Items from a data source
——————
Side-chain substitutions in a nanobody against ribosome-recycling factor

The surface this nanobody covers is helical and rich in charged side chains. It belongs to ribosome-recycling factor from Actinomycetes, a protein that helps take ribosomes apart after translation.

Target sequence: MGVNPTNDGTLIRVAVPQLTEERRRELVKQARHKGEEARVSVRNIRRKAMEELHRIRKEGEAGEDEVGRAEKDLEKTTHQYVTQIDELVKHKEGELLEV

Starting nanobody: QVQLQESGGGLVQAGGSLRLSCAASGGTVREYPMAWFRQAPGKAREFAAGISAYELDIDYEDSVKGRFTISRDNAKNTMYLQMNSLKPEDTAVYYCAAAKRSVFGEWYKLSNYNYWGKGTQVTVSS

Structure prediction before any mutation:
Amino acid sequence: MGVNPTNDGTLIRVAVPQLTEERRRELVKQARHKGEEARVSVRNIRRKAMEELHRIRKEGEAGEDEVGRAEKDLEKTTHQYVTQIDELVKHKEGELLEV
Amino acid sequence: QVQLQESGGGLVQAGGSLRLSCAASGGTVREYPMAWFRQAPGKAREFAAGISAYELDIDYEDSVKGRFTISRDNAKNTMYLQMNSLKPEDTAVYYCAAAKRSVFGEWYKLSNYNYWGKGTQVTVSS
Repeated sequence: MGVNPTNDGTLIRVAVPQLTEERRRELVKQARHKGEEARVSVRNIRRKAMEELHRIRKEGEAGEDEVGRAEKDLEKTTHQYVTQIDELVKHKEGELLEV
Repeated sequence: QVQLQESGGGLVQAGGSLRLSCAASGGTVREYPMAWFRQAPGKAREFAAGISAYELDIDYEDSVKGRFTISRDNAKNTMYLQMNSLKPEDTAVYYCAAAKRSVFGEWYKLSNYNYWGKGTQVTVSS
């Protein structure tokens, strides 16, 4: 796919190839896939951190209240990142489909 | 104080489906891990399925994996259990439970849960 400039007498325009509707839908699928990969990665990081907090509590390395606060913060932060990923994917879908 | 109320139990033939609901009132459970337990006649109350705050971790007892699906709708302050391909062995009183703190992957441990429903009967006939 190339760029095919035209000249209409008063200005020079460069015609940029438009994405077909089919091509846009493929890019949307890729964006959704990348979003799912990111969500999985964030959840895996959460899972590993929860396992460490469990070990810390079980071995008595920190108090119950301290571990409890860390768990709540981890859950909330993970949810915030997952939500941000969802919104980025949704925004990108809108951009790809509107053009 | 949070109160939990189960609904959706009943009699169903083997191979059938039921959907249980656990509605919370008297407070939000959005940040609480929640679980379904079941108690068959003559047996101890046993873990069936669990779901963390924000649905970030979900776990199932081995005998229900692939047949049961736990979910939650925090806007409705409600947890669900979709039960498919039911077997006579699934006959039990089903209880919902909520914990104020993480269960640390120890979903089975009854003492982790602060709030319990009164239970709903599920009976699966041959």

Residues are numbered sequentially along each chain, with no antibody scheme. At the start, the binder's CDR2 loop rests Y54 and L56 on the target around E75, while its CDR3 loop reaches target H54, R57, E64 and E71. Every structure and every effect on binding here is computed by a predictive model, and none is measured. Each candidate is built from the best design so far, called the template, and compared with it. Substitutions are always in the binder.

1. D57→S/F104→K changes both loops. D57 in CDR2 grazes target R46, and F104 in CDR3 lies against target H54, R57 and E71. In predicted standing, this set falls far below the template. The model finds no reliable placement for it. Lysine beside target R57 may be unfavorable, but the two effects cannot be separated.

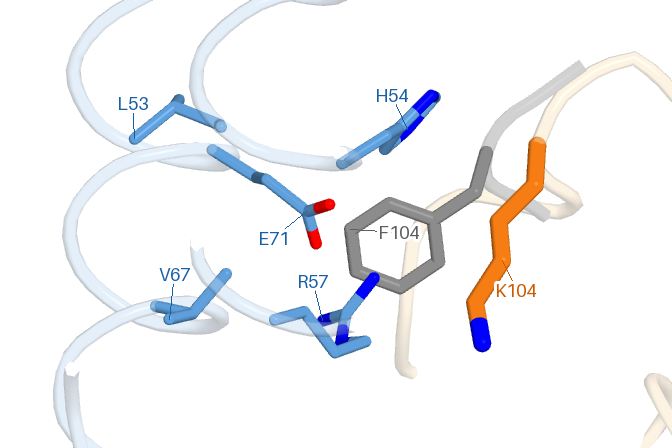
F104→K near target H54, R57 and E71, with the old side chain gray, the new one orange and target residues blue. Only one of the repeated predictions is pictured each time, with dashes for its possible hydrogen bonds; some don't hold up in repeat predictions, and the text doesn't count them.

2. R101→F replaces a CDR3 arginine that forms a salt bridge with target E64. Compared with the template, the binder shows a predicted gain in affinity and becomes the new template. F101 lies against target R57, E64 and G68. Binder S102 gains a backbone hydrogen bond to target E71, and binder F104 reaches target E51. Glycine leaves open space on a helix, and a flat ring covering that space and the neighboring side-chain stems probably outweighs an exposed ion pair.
——————
What is being asked: If a line of the data contains "hydrogen", copy it out.

Final answer:
F104→K near target H54, R57 and E71, with the old side chain gray, the new one orange and target residues blue. Only one of the repeated predictions is pictured each time, with dashes for its possible hydrogen bonds; some don't hold up in repeat predictions, and the text doesn't count them.
2. R101→F replaces a CDR3 arginine that forms a salt bridge with target E64. Compared with the template, the binder shows a predicted gain in affinity and becomes the new template. F101 lies against target R57, E64 and G68. Binder S102 gains a backbone hydrogen bond to target E71, and binder F104 reaches target E51. Glycine leaves open space on a helix, and a flat ring covering that space and the neighboring side-chain stems probably outweighs an exposed ion pair.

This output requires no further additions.